Crude oil prices managed modest gains July 25 despite a federal report of an unexpected jump in inventory, but natural gas snapped its recent rally in the New York market.
Total US petroleum inventories “took the contrarian approach of consensus, climbing 8.6 million bbl against estimates of a draw of 600,000 bbl,” said analysts in the Houston office of Raymond James & Associates Inc. The SIG Oil Exploration & Production Index and the Oil Service Index continued their declines, down 0.3% and 2.1% respectively. Natural gas dropped almost 4% following the restart of several nuclear power plants previously down for maintenance.
Broader markets held their ground in the July 25 session with positive corporate earnings reports offset by an ongoing Chinese election-year push to boost exports by deflating the yuan, Raymond James analysts said.
In early trading July 26, equity stock prices shot higher in European markets while the Dow Jones industrial Average, Standard & Poor's 500 Index, and the Nasdaq composite index escalating after European Central Bank President Mario Draghi indicated at an investor conference in London the possibility of market intervention to reduce cripplingly high borrowing costs for Spain and Italy.

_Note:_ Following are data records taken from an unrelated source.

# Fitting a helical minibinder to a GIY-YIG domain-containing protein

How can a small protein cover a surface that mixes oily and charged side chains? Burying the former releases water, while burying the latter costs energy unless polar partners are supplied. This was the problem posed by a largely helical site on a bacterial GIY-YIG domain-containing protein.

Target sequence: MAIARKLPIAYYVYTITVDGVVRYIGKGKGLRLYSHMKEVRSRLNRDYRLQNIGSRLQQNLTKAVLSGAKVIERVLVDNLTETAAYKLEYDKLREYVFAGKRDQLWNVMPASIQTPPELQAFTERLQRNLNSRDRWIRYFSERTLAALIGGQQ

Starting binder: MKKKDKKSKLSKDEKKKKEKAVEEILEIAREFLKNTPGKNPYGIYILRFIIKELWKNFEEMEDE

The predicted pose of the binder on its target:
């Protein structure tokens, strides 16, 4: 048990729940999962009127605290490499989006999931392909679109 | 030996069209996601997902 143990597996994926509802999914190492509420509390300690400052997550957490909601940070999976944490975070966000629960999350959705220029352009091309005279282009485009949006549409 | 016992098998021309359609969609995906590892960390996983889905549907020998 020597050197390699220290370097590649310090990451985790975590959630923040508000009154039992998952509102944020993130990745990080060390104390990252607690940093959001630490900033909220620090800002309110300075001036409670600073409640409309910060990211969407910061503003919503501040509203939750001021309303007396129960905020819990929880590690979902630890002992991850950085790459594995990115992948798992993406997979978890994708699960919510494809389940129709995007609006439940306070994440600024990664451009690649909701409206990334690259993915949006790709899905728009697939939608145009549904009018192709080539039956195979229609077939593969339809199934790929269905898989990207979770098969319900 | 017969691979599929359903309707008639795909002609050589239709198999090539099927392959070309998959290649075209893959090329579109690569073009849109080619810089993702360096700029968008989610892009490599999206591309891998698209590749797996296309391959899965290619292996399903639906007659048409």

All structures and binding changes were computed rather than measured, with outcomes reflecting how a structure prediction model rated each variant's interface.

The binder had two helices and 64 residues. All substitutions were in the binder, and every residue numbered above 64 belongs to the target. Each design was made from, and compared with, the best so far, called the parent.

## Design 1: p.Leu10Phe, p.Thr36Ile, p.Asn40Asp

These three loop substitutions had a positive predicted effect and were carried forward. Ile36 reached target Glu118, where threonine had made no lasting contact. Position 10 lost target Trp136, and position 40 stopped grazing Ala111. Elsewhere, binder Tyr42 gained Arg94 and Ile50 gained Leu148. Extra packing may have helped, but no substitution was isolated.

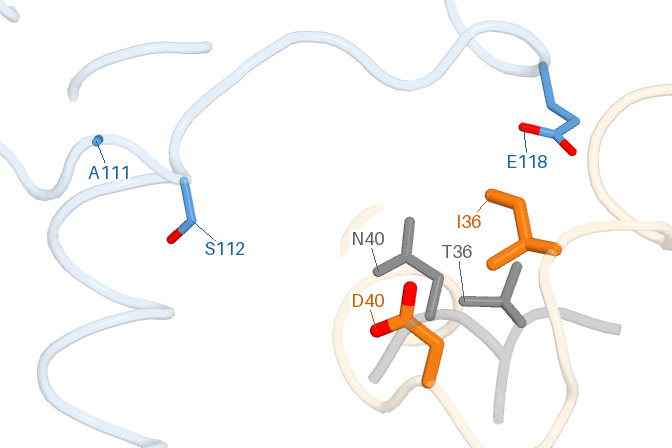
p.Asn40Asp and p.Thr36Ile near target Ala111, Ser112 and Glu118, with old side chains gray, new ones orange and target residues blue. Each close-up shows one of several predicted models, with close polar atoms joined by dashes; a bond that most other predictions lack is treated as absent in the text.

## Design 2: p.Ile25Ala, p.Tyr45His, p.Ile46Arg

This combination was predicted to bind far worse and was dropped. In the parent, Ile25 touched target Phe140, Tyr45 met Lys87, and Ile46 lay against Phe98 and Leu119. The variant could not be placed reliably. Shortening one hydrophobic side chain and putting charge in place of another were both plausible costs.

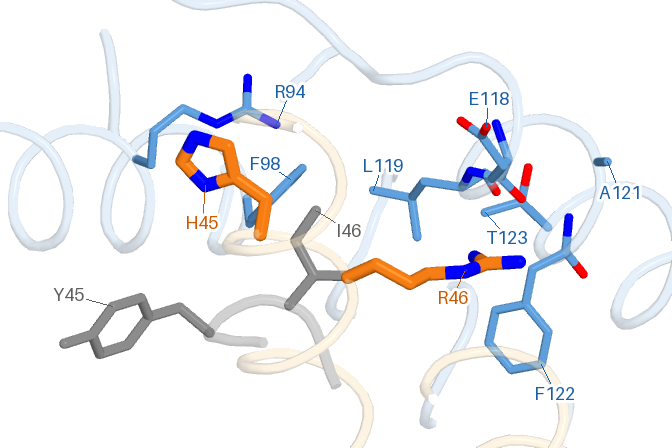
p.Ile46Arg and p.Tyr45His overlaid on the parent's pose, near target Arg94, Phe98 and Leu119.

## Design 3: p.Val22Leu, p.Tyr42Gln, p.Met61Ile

The Energy Information Administration reported commercial US crude inventories increased 2.7 million bbl to 380.1 million bbl in the week ended July 20, above average for this time of year. Wall Street’s consensus was for a 1 million bbl draw. Gasoline stocks jumped 4.1 million bbl to 210 million bbl. Analysts also expected a 1 million bbl decrease in that category, but both finished gasoline and blending components rose last week. Distillate fuel inventories gained 1.7 million bbl to 125.2 million bbl, outstripping the market’s outlook for an increase of 1.4 million bbl. Nevertheless, distillate stocks remain below average (OGJ Online, July 25, 3012).

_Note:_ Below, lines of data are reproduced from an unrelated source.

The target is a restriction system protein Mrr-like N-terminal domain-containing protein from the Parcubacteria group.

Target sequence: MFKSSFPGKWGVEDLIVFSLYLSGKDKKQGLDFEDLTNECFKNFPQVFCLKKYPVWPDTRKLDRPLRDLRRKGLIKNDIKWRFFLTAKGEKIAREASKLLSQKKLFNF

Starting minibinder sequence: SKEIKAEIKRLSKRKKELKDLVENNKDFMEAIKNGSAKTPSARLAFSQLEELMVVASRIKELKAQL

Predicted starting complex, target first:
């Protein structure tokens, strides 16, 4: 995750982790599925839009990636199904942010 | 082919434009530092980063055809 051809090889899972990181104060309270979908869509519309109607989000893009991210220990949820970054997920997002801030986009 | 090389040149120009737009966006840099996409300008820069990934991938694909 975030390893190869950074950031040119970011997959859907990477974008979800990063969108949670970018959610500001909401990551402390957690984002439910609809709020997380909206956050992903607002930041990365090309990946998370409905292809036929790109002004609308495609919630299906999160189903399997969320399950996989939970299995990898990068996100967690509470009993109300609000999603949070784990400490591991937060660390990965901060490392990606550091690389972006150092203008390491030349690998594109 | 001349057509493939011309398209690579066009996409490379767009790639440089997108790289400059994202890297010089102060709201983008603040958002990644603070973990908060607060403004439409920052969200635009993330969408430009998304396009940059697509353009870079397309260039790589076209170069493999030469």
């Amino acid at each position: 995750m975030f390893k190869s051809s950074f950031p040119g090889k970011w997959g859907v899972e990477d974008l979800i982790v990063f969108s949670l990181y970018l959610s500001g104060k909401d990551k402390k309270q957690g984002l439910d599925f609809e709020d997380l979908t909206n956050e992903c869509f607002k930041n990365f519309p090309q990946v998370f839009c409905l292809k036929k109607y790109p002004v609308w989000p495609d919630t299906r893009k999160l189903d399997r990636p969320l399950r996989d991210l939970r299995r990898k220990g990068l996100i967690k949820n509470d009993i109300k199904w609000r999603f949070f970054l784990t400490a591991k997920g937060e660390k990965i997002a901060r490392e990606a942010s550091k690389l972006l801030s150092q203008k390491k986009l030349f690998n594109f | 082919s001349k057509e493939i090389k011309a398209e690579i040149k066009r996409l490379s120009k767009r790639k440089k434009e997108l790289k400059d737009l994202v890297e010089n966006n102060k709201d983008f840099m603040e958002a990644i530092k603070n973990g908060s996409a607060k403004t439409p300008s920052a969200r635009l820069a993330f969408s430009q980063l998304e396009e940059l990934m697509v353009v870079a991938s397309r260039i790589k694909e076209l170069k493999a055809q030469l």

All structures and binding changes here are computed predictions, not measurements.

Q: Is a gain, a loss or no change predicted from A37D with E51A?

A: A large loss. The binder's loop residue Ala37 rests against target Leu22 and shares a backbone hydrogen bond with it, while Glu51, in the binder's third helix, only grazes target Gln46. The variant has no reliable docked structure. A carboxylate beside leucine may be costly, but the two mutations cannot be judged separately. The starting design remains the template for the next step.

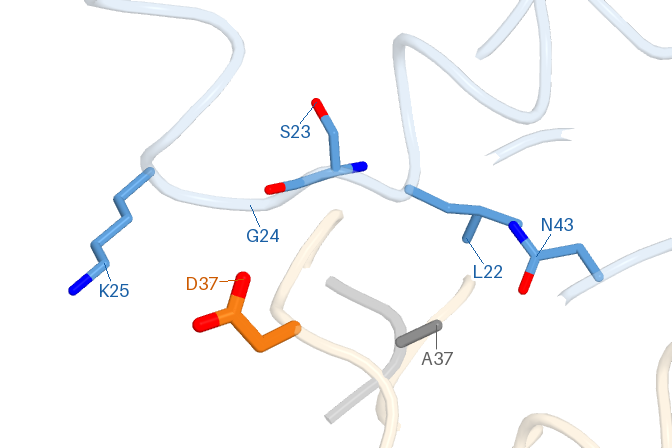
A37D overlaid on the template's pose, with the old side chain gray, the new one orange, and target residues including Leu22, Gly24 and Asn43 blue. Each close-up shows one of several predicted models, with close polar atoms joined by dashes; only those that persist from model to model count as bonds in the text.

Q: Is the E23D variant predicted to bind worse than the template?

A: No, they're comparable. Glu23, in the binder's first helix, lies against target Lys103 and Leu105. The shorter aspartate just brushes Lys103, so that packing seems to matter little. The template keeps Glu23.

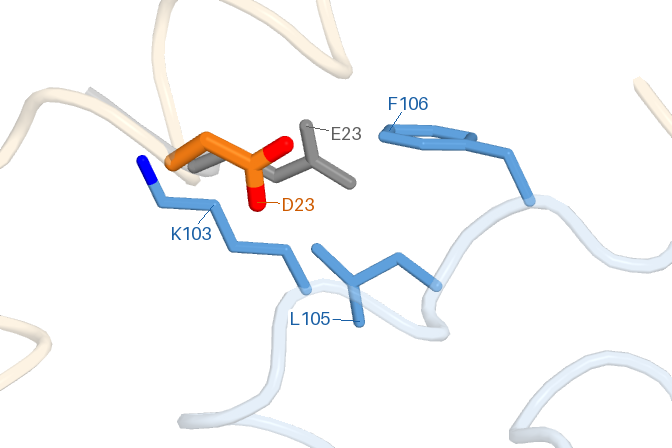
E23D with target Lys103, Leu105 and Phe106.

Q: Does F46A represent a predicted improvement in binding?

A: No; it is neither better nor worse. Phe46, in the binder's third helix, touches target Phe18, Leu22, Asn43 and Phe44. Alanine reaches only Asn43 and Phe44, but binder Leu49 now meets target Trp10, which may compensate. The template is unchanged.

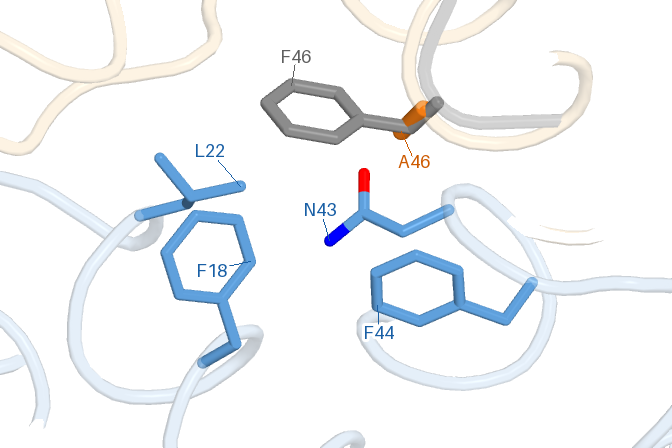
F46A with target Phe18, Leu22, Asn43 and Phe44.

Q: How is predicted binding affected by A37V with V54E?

Raymond James analysts said, “Yesterday's petroleum inventories update was very bearish relative to consensus, as unexpected builds in gasoline and crude were compounded by a larger-than-expected build in distillates. The builds were driven by higher imports, with product imports up 900,000 b/d and crude imports up 700,000 b/d. That more than offset strengthening demand, as total petroleum product demand increased 2.6% over the prior week. Notably, refinery utilization increased from 92% to 93% to reach its highest level since August 2007. The high utilization rate also contributed to the build in gasoline and distillate inventories. Cushing inventories rose 200,000 bbl week-over-week, following 2 weeks of sizable builds. Combining supply and demand, total days of supply decreased 0.7 days and are 2.5 days below year-ago levels.”
Unlike some analysts, Marc Ground at Standard New York Securities Inc., the Standard Bank Group, said, “We are not surprised by this increase in crude stocks, as we have been concerned…that if product inventory levels don’t improve over the US driving season it could spell weaker demand for crude down the line. Yesterday’s data could signal that this weaker demand for crude is starting to appear.”

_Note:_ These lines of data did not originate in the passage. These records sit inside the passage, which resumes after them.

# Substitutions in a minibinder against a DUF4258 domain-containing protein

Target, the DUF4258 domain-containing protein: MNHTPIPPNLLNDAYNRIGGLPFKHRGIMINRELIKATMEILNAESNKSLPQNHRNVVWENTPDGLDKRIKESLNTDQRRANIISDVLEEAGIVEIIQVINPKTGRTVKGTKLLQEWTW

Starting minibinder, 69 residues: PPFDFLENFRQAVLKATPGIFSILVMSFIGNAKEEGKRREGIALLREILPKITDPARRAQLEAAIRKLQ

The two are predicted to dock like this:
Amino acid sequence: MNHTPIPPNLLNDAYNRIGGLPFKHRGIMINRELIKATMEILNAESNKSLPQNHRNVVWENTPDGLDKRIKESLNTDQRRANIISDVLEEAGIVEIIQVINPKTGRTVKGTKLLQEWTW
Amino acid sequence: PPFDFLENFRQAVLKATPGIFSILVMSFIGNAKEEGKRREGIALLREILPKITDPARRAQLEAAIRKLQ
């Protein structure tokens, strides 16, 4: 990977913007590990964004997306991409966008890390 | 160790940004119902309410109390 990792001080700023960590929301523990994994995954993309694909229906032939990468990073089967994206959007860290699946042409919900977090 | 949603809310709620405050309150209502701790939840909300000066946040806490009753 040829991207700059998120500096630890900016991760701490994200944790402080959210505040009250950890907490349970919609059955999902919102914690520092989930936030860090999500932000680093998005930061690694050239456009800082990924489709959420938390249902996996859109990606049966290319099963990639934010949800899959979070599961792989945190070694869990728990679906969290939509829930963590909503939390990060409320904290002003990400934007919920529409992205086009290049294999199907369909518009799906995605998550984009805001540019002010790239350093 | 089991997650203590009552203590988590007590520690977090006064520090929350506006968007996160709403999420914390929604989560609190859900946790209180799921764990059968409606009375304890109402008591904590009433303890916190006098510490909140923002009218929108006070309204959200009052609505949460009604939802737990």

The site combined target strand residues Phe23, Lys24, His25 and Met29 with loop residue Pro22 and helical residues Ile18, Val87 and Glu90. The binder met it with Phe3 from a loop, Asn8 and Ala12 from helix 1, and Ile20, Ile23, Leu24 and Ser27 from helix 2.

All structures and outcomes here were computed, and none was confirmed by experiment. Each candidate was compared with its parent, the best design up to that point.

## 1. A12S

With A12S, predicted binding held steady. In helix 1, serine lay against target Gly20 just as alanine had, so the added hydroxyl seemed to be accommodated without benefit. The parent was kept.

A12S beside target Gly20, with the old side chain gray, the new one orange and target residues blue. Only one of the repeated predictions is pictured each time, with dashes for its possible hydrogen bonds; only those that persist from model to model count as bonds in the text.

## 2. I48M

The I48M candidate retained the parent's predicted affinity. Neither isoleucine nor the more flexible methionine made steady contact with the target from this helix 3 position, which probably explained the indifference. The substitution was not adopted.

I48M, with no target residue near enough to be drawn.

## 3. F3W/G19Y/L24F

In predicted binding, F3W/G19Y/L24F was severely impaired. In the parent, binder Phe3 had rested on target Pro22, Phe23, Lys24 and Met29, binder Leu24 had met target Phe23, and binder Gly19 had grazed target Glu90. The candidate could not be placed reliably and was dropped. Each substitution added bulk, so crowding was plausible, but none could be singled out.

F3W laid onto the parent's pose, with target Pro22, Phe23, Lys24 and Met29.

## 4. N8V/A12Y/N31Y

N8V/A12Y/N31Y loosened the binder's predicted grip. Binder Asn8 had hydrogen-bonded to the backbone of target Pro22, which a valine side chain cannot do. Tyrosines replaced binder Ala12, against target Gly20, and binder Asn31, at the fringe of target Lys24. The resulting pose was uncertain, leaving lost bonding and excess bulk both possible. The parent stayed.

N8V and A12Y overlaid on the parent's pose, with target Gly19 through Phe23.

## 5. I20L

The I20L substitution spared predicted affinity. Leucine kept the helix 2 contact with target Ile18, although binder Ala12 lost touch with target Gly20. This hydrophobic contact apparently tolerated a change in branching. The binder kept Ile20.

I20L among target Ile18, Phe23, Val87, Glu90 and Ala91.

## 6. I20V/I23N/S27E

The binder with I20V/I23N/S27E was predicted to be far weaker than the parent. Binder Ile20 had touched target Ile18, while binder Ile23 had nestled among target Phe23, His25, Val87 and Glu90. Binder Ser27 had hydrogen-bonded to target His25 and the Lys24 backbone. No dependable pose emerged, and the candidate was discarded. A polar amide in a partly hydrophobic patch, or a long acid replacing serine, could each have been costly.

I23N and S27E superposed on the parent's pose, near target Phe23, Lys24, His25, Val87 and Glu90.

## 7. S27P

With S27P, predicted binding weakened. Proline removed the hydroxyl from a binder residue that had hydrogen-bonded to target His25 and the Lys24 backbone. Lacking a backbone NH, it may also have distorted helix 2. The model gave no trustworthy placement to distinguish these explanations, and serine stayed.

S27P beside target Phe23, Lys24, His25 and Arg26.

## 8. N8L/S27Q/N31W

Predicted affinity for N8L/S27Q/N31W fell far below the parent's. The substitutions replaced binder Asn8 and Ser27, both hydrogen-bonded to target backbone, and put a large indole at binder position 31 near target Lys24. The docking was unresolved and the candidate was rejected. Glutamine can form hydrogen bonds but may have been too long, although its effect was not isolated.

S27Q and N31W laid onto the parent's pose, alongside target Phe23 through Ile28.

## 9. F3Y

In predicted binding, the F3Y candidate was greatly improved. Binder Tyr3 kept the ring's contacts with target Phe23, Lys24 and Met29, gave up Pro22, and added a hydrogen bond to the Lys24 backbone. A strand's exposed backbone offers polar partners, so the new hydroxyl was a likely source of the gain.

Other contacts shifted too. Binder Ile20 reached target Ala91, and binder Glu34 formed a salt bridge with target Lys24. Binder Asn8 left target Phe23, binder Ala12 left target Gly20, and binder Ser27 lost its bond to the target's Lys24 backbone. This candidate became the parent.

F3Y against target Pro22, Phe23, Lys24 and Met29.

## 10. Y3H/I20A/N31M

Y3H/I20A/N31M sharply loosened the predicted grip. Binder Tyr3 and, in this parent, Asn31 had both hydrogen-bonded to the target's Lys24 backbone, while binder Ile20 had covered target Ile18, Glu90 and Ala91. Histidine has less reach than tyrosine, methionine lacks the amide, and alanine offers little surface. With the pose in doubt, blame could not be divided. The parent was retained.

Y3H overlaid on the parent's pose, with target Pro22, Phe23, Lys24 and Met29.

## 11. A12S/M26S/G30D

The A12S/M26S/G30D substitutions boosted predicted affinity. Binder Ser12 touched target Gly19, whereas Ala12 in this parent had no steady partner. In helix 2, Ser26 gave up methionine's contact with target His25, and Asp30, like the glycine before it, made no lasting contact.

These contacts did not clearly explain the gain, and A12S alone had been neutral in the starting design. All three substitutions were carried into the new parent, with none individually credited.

Oil prices fell after the EIA released its weekly report, but markets recovered prior to closing “as crude and commodities in general continued to receive support from a stronger euro,” Ground said. “Of course, as we approach next week’s Federal Open Market Committee [the policy-making arm of the Federal Reserve Bank], expectations of [a third round of quantitative easing] are also playing their part in keeping commodities well supported.”
However, he said, “Today this support appears to be faltering. Perhaps markets are worried that today’s US durable goods and jobless claims data will not be disappointing enough to prompt a reaction from the Fed. Some dollar strength is also playing a part in putting downward pressure on crude oil.”
On July 26, EIA reported the injection of 26 bcf of natural gas into US underground storage in the week ended July 20—exactly in line with the Wall Street consensus. That brought working gas in storage to 3.189 tcf, up 487 bcf from the comparable period last year and 435 bcf above the 5-year average.
The September and October contracts for benchmark US sweet, light crudes rose 47¢ each to respective closings of $88.97/bbl and $89.25/bbl July 25 on the New York Mercantile Exchange. On the US spot market, West Texas Intermediate at Cushing, Okla., continued in step with the front-month futures contract, also up 47¢ to $88.97/bbl.
Heating oil for August delivery increased 1.96¢ to $2.84/gal on NYMEX. However, reformulated stock for oxygenate blending for the same month continued its decline, down 3.19¢ to $2.79/gal.
The August natural gas contract fell 11.7¢ to $3.07/MMbtu on NYMEX. On the US spot market, gas at Henry Hub, La., dipped 0.8¢ to $3.15/MMbtu.
In London, the September IPE contract for North Sea Brent gained 96¢ to $104.38/bbl. Gas oil for August decreased $1.50 to $886.75/tonne.
The average price for the Organization of Petroleum Exporting Countries’ basket of 12 benchmark crudes was down 30¢ to $100.21/bbl.